*RECORD EXTRACTS:*
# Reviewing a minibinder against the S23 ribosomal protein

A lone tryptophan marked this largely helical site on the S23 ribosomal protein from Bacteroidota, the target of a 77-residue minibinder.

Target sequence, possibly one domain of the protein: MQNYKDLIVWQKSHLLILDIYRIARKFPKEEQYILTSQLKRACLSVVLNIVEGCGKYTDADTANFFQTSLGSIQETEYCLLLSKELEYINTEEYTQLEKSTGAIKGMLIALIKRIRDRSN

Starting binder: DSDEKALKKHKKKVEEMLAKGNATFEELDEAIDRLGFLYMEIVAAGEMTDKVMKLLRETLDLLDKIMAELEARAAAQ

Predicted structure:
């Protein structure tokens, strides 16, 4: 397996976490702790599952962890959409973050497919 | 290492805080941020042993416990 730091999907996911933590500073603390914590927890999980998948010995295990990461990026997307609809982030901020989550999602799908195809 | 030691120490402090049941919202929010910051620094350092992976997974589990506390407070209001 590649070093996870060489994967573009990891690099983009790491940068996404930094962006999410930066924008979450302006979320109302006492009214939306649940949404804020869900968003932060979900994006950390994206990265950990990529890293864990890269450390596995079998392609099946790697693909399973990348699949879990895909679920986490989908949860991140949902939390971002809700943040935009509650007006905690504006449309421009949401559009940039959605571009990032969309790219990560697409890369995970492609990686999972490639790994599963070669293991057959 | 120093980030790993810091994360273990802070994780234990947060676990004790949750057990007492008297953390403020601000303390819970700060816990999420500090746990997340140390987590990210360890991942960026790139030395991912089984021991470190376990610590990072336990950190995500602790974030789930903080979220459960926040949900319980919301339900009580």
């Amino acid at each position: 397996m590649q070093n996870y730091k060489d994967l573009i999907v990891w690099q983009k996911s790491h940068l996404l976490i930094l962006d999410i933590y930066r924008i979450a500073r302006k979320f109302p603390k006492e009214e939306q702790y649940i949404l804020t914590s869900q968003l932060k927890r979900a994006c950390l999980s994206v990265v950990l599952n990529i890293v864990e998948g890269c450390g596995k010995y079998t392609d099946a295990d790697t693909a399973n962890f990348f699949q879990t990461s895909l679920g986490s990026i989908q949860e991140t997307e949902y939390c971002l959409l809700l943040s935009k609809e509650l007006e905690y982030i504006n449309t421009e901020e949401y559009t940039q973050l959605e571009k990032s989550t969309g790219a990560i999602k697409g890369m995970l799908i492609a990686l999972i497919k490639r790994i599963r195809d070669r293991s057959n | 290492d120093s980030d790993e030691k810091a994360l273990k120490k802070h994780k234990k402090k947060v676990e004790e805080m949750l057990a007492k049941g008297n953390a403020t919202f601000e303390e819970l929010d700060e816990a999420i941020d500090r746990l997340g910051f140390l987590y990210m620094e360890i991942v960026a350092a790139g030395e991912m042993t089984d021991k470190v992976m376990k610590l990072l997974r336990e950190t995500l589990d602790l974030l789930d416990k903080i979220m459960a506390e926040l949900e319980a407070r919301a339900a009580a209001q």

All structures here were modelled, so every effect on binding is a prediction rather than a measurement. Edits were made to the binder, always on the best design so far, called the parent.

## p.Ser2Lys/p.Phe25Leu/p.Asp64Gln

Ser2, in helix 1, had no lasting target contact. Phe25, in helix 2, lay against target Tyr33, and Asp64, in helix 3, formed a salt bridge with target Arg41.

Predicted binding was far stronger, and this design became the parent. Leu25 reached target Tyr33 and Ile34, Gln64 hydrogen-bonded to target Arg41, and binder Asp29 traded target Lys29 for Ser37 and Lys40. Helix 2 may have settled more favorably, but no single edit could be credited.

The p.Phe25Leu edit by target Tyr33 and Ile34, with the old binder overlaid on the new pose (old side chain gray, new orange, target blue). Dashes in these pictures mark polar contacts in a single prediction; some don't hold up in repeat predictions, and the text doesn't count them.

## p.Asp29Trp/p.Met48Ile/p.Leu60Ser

*TASK OBJECTIVE:* Every line of the material must be returned exactly as it appears.

*ANSWER SPACE:*
# Reviewing a minibinder against the S23 ribosomal protein

A lone tryptophan marked this largely helical site on the S23 ribosomal protein from Bacteroidota, the target of a 77-residue minibinder.

Target sequence, possibly one domain of the protein: MQNYKDLIVWQKSHLLILDIYRIARKFPKEEQYILTSQLKRACLSVVLNIVEGCGKYTDADTANFFQTSLGSIQETEYCLLLSKELEYINTEEYTQLEKSTGAIKGMLIALIKRIRDRSN

Starting binder: DSDEKALKKHKKKVEEMLAKGNATFEELDEAIDRLGFLYMEIVAAGEMTDKVMKLLRETLDLLDKIMAELEARAAAQ

Predicted structure:
């Protein structure tokens, strides 16, 4: 397996976490702790599952962890959409973050497919 | 290492805080941020042993416990 730091999907996911933590500073603390914590927890999980998948010995295990990461990026997307609809982030901020989550999602799908195809 | 030691120490402090049941919202929010910051620094350092992976997974589990506390407070209001 590649070093996870060489994967573009990891690099983009790491940068996404930094962006999410930066924008979450302006979320109302006492009214939306649940949404804020869900968003932060979900994006950390994206990265950990990529890293864990890269450390596995079998392609099946790697693909399973990348699949879990895909679920986490989908949860991140949902939390971002809700943040935009509650007006905690504006449309421009949401559009940039959605571009990032969309790219990560697409890369995970492609990686999972490639790994599963070669293991057959 | 120093980030790993810091994360273990802070994780234990947060676990004790949750057990007492008297953390403020601000303390819970700060816990999420500090746990997340140390987590990210360890991942960026790139030395991912089984021991470190376990610590990072336990950190995500602790974030789930903080979220459960926040949900319980919301339900009580």
């Amino acid at each position: 397996m590649q070093n996870y730091k060489d994967l573009i999907v990891w690099q983009k996911s790491h940068l996404l976490i930094l962006d999410i933590y930066r924008i979450a500073r302006k979320f109302p603390k006492e009214e939306q702790y649940i949404l804020t914590s869900q968003l932060k927890r979900a994006c950390l999980s994206v990265v950990l599952n990529i890293v864990e998948g890269c450390g596995k010995y079998t392609d099946a295990d790697t693909a399973n962890f990348f699949q879990t990461s895909l679920g986490s990026i989908q949860e991140t997307e949902y939390c971002l959409l809700l943040s935009k609809e509650l007006e905690y982030i504006n449309t421009e901020e949401y559009t940039q973050l959605e571009k990032s989550t969309g790219a990560i999602k697409g890369m995970l799908i492609a990686l999972i497919k490639r790994i599963r195809d070669r293991s057959n | 290492d120093s980030d790993e030691k810091a994360l273990k120490k802070h994780k234990k402090k947060v676990e004790e805080m949750l057990a007492k049941g008297n953390a403020t919202f601000e303390e819970l929010d700060e816990a999420i941020d500090r746990l997340g910051f140390l987590y990210m620094e360890i991942v960026a350092a790139g030395e991912m042993t089984d021991k470190v992976m376990k610590l990072l997974r336990e950190t995500l589990d602790l974030l789930d416990k903080i979220m459960a506390e926040l949900e319980a407070r919301a339900a009580a209001q």

All structures here were modelled, so every effect on binding is a prediction rather than a measurement. Edits were made to the binder, always on the best design so far, called the parent.

## p.Ser2Lys/p.Phe25Leu/p.Asp64Gln

Ser2, in helix 1, had no lasting target contact. Phe25, in helix 2, lay against target Tyr33, and Asp64, in helix 3, formed a salt bridge with target Arg41.

Predicted binding was far stronger, and this design became the parent. Leu25 reached target Tyr33 and Ile34, Gln64 hydrogen-bonded to target Arg41, and binder Asp29 traded target Lys29 for Ser37 and Lys40. Helix 2 may have settled more favorably, but no single edit could be credited.

The p.Phe25Leu edit by target Tyr33 and Ile34, with the old binder overlaid on the new pose (old side chain gray, new orange, target blue). Dashes in these pictures mark polar contacts in a single prediction; some don't hold up in repeat predictions, and the text doesn't count them.

## p.Asp29Trp/p.Met48Ile/p.Leu60Ser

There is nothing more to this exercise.